The great part about the group of people I hang around with is that everyone in the room immediately started offering to loan this couple the use of bikes (since we all have several) in order that they could get around without being encumbered with a car. We even got into a complicated discussion about what would be the best way to get bikes to these two. It was so spontaneous that I didn't even think it was odd, until I noticed the bewildered look on our buddy's Girl's face. It snapped me back to reality and I realized that to most people this would seem completely absurd. It does, however serve as a fantastic and ironic view at the paradigm of my friends verses what you might consider 'normal' people. To us we were lending a hand to someone in need.

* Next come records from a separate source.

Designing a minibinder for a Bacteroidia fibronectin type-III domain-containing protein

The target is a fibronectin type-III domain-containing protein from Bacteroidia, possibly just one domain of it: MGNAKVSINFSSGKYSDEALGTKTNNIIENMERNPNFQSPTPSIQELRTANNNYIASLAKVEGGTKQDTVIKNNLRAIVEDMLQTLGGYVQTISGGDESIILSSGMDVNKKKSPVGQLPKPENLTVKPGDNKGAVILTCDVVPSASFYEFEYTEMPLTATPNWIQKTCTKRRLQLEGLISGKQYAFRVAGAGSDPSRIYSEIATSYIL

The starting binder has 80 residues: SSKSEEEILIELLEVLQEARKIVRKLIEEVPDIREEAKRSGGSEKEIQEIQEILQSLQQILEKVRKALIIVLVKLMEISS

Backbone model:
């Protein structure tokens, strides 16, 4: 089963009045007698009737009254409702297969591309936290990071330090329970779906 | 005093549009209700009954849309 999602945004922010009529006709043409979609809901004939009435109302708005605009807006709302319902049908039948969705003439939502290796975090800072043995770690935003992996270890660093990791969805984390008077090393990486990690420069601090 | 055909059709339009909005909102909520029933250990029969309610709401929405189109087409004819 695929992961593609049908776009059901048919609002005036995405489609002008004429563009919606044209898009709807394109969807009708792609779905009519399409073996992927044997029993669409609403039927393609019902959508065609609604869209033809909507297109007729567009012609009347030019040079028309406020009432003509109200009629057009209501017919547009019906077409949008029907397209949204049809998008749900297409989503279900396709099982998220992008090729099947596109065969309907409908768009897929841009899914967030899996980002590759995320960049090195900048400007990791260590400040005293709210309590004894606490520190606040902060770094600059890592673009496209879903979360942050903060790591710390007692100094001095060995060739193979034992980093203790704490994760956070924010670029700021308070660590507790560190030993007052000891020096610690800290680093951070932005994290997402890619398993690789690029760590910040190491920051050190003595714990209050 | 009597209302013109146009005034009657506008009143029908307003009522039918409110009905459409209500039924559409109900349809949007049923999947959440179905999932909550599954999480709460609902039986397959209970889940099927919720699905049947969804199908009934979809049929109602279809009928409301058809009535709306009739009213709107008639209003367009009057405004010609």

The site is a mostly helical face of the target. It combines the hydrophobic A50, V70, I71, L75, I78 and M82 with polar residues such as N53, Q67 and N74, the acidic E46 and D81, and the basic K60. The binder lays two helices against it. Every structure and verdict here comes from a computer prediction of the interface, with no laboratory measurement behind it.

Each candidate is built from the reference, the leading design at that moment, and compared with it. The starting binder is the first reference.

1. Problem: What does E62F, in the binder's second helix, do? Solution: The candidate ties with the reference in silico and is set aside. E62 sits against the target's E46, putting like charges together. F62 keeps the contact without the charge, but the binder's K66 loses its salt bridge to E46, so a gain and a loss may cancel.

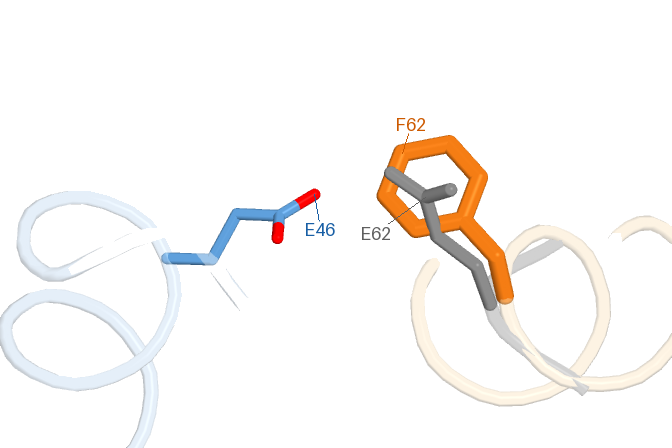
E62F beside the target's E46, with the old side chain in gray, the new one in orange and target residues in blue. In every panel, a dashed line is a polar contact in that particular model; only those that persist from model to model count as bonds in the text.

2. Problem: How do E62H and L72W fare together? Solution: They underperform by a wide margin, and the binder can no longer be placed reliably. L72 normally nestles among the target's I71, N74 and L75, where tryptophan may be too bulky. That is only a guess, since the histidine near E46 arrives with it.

But to this poor tired girl, who just wanted to get to her motel and relax, we were presenting her with an onerous burden.

Maybe this is a 'had to be there' story, but I chuckled most of the way home, interrupted only by calling a guy driving a red pickup a word that I won't repeat here.

Wednesday, May 14, 2008

In local sports news

There was an interesting article in the Chronicle today

My favorite part is the quote from the bartender. "I think that they have these all over town,” one of the bartenders said. “I don’t think anyone can beat them. I don’t know their names, but they like Olympia-brand beer.”

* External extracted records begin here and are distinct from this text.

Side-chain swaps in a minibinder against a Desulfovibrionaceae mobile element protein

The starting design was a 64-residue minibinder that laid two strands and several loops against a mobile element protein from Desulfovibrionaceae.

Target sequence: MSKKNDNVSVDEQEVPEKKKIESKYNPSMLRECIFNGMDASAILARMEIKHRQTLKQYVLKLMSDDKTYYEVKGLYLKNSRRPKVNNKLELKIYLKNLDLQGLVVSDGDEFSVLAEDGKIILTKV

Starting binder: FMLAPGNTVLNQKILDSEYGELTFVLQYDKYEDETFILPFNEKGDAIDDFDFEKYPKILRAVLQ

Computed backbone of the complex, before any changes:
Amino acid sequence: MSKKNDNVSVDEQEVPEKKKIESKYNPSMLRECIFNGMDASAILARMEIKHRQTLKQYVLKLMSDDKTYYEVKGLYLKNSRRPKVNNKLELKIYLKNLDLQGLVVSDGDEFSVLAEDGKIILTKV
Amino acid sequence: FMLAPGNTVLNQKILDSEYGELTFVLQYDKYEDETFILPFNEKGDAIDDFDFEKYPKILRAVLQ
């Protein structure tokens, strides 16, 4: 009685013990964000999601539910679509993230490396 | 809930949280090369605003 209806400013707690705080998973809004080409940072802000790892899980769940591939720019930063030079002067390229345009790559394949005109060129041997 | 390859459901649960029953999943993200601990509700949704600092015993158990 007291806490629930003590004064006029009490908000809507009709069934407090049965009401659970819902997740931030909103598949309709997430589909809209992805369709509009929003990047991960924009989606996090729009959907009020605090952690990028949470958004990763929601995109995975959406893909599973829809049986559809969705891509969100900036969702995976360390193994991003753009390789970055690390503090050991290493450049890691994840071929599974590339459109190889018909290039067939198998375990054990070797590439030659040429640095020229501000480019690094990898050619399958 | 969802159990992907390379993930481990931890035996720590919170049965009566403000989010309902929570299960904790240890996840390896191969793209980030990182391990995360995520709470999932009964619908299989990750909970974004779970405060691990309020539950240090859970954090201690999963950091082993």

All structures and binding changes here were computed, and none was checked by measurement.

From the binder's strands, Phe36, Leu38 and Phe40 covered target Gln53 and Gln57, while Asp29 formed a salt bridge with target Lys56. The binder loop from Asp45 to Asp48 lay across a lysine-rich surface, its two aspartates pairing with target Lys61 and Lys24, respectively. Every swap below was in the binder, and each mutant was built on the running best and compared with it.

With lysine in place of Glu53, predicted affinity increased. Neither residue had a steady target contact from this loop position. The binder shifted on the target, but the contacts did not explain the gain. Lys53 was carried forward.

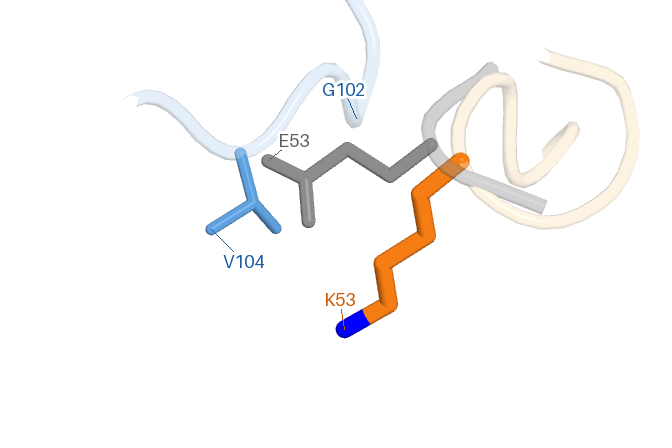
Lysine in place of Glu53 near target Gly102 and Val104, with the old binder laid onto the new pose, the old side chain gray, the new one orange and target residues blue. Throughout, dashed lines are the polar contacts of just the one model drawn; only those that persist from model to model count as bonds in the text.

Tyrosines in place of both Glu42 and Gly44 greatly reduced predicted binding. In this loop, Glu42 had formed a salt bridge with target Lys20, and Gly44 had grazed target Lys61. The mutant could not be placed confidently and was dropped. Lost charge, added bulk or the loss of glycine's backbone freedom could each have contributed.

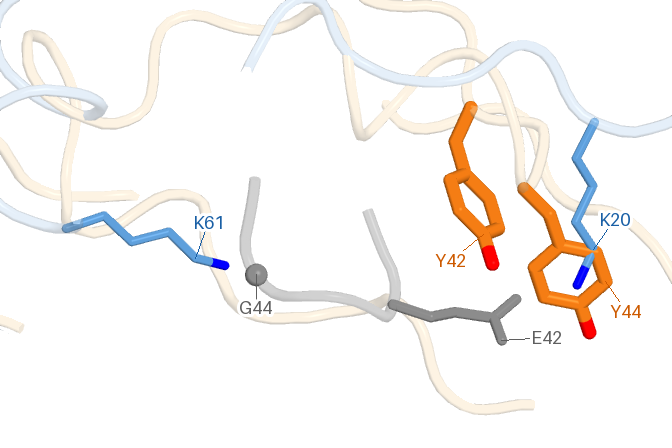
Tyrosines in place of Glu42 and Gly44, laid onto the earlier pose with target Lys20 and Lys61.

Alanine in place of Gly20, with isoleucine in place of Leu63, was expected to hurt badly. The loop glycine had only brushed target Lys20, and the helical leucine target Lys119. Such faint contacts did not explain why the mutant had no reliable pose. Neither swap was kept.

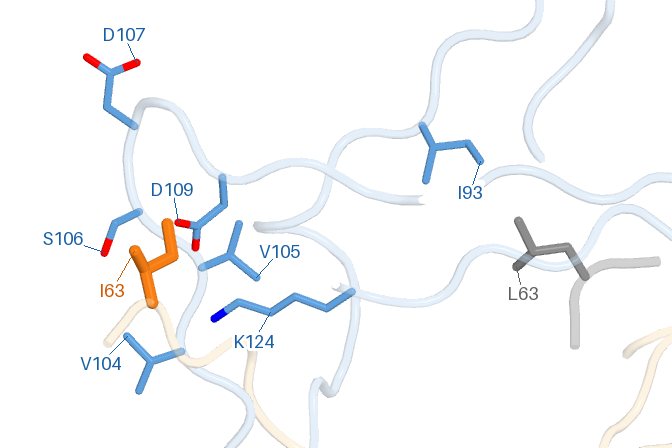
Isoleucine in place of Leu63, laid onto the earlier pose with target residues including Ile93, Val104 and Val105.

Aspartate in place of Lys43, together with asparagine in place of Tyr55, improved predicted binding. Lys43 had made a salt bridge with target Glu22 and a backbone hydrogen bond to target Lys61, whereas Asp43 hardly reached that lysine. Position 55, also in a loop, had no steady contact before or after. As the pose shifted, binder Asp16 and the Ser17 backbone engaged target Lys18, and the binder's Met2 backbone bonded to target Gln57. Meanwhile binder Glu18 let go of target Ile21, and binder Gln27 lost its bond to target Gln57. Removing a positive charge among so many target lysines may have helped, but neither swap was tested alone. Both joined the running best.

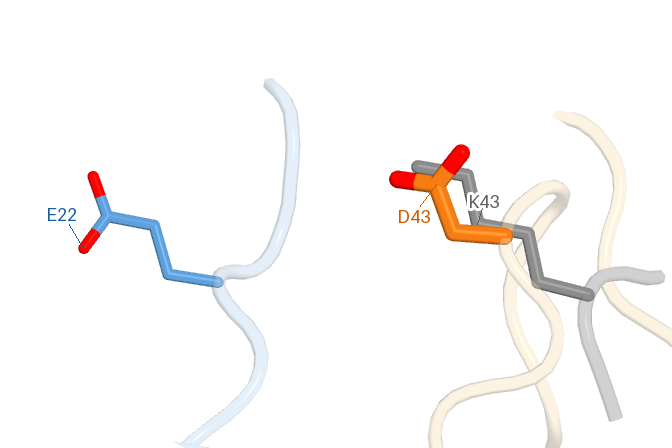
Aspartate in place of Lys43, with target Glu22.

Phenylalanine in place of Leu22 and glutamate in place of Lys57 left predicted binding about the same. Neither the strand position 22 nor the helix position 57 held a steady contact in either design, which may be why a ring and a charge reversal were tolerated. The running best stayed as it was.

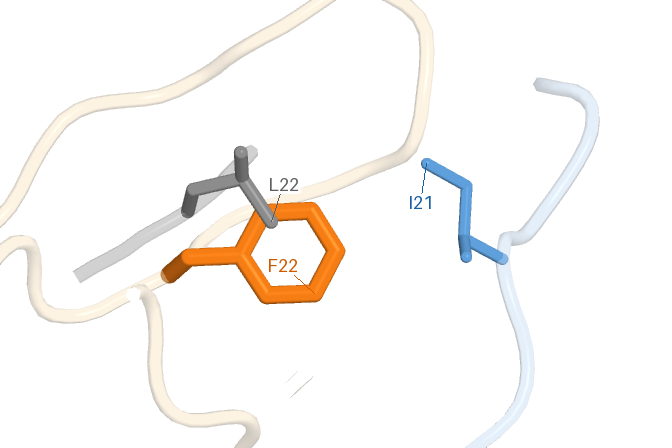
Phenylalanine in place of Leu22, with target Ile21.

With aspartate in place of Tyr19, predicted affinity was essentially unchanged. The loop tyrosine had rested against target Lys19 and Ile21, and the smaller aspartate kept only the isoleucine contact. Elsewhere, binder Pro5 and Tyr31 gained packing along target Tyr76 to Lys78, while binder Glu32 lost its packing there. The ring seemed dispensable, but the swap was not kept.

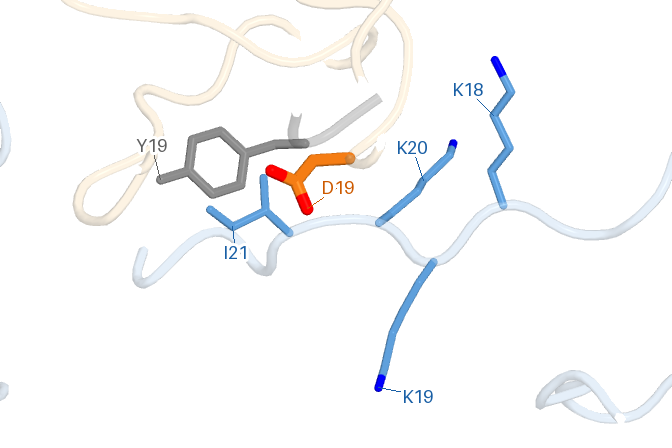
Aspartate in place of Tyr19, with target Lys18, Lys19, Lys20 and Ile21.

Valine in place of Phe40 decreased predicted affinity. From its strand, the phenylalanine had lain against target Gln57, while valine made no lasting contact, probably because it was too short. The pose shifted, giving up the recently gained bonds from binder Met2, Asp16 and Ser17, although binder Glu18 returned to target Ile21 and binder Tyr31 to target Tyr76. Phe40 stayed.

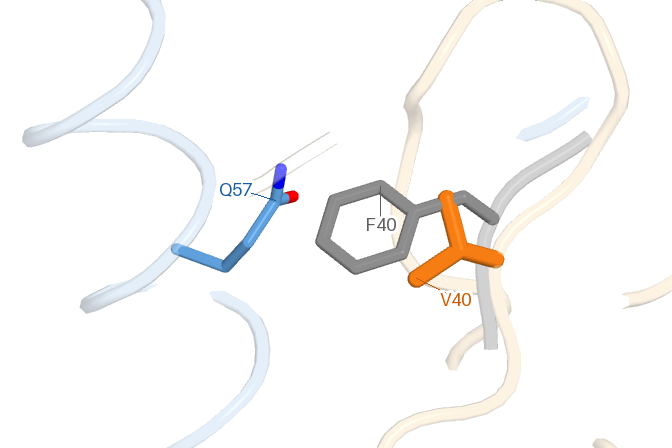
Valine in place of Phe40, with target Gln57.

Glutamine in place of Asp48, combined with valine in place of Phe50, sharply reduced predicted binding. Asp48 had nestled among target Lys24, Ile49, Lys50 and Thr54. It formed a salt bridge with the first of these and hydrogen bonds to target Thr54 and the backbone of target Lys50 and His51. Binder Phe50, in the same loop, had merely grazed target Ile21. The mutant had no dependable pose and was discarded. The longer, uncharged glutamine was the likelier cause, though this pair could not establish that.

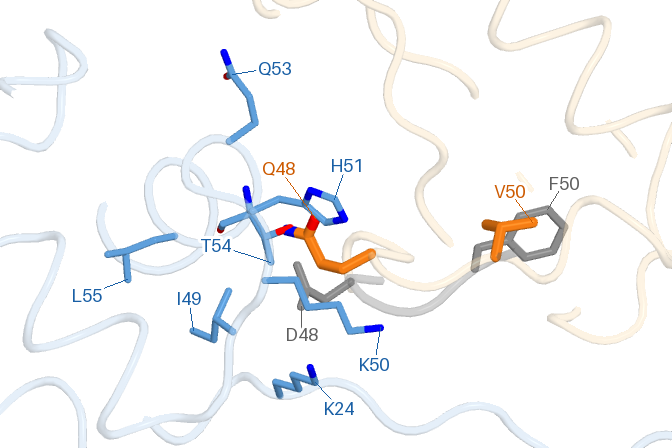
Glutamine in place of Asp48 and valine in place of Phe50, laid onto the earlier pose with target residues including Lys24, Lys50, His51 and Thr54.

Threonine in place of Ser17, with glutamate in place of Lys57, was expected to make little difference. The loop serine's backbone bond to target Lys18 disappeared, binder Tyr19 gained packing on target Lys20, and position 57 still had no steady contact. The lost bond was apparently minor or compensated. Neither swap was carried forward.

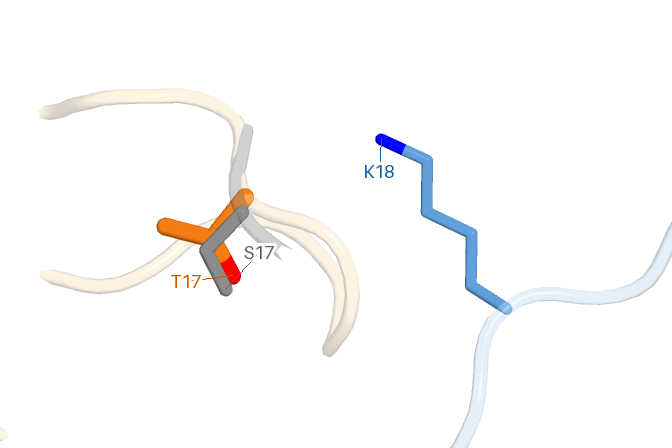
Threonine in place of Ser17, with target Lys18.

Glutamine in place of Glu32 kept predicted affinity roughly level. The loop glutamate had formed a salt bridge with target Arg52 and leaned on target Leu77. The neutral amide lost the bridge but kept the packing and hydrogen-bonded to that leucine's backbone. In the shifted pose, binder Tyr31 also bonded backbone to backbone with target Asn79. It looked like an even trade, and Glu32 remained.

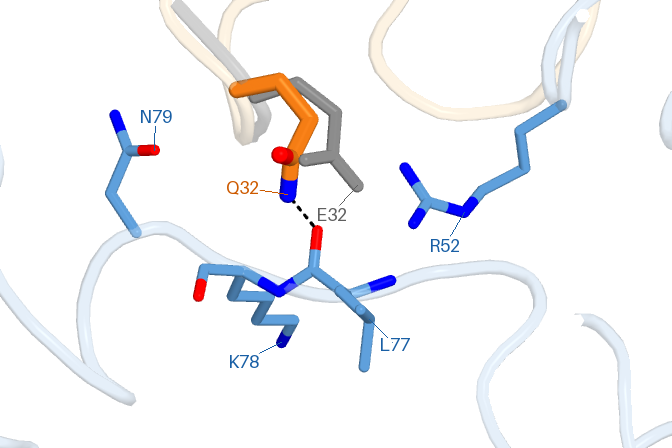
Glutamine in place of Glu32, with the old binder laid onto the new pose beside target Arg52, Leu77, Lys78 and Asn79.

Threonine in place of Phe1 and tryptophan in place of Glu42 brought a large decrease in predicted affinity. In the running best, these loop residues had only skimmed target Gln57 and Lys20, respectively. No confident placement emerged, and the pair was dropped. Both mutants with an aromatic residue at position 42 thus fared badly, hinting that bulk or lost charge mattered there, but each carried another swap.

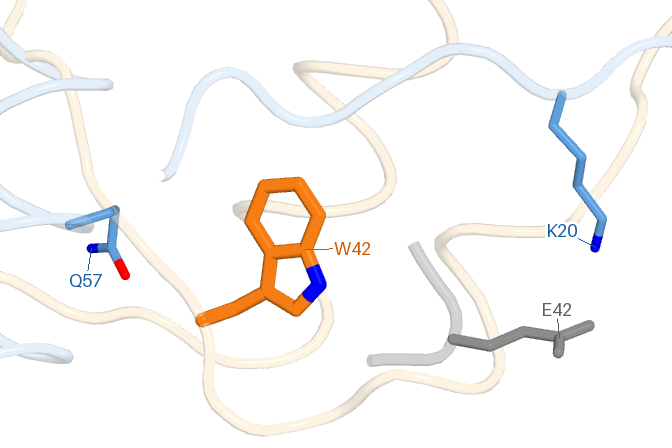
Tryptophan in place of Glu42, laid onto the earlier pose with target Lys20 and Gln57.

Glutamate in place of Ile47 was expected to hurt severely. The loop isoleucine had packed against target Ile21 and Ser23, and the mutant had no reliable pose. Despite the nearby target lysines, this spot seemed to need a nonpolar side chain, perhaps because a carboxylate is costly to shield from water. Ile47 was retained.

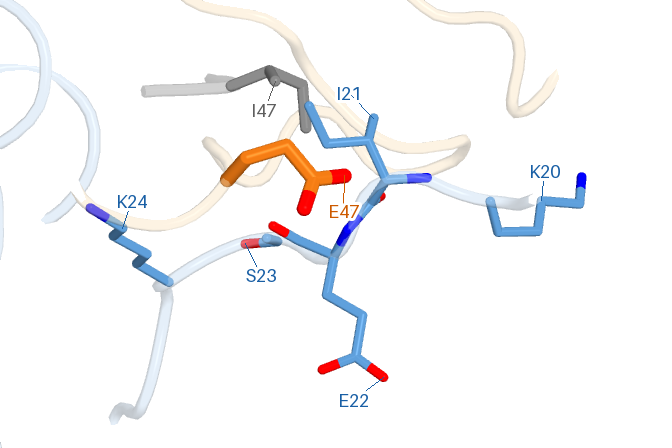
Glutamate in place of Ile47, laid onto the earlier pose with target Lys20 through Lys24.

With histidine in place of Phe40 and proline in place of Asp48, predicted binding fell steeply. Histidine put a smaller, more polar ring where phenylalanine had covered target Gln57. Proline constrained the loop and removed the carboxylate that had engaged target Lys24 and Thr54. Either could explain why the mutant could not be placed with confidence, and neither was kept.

That's right. We are Nameless. We are Unbeatable. And we like beer.


Tuesday, May 13, 2008


SO...tonight DNA and Capt. E and I were hanging out with the regional Trek rep. Now, this is unassailabley cool for a bike nerd like me, and regardless of the fact that I am smart enough to be aware that this guy isn't exactly telling the guys at Waterloo what to do, I still find a certain mystique in hanging with a rep. But, I have to say that something that came up during the conversation gave me pause. Whilst discussing Schwalbe Tires, which you should be familiar with if you've ridden a bike for more than ten minutes, the topic of winter bicycle commuting came up. Now, I can't remember which of us mentioned 20 below rides to work, but the Trek Rep's reply was "you guys only do that to say that you did"...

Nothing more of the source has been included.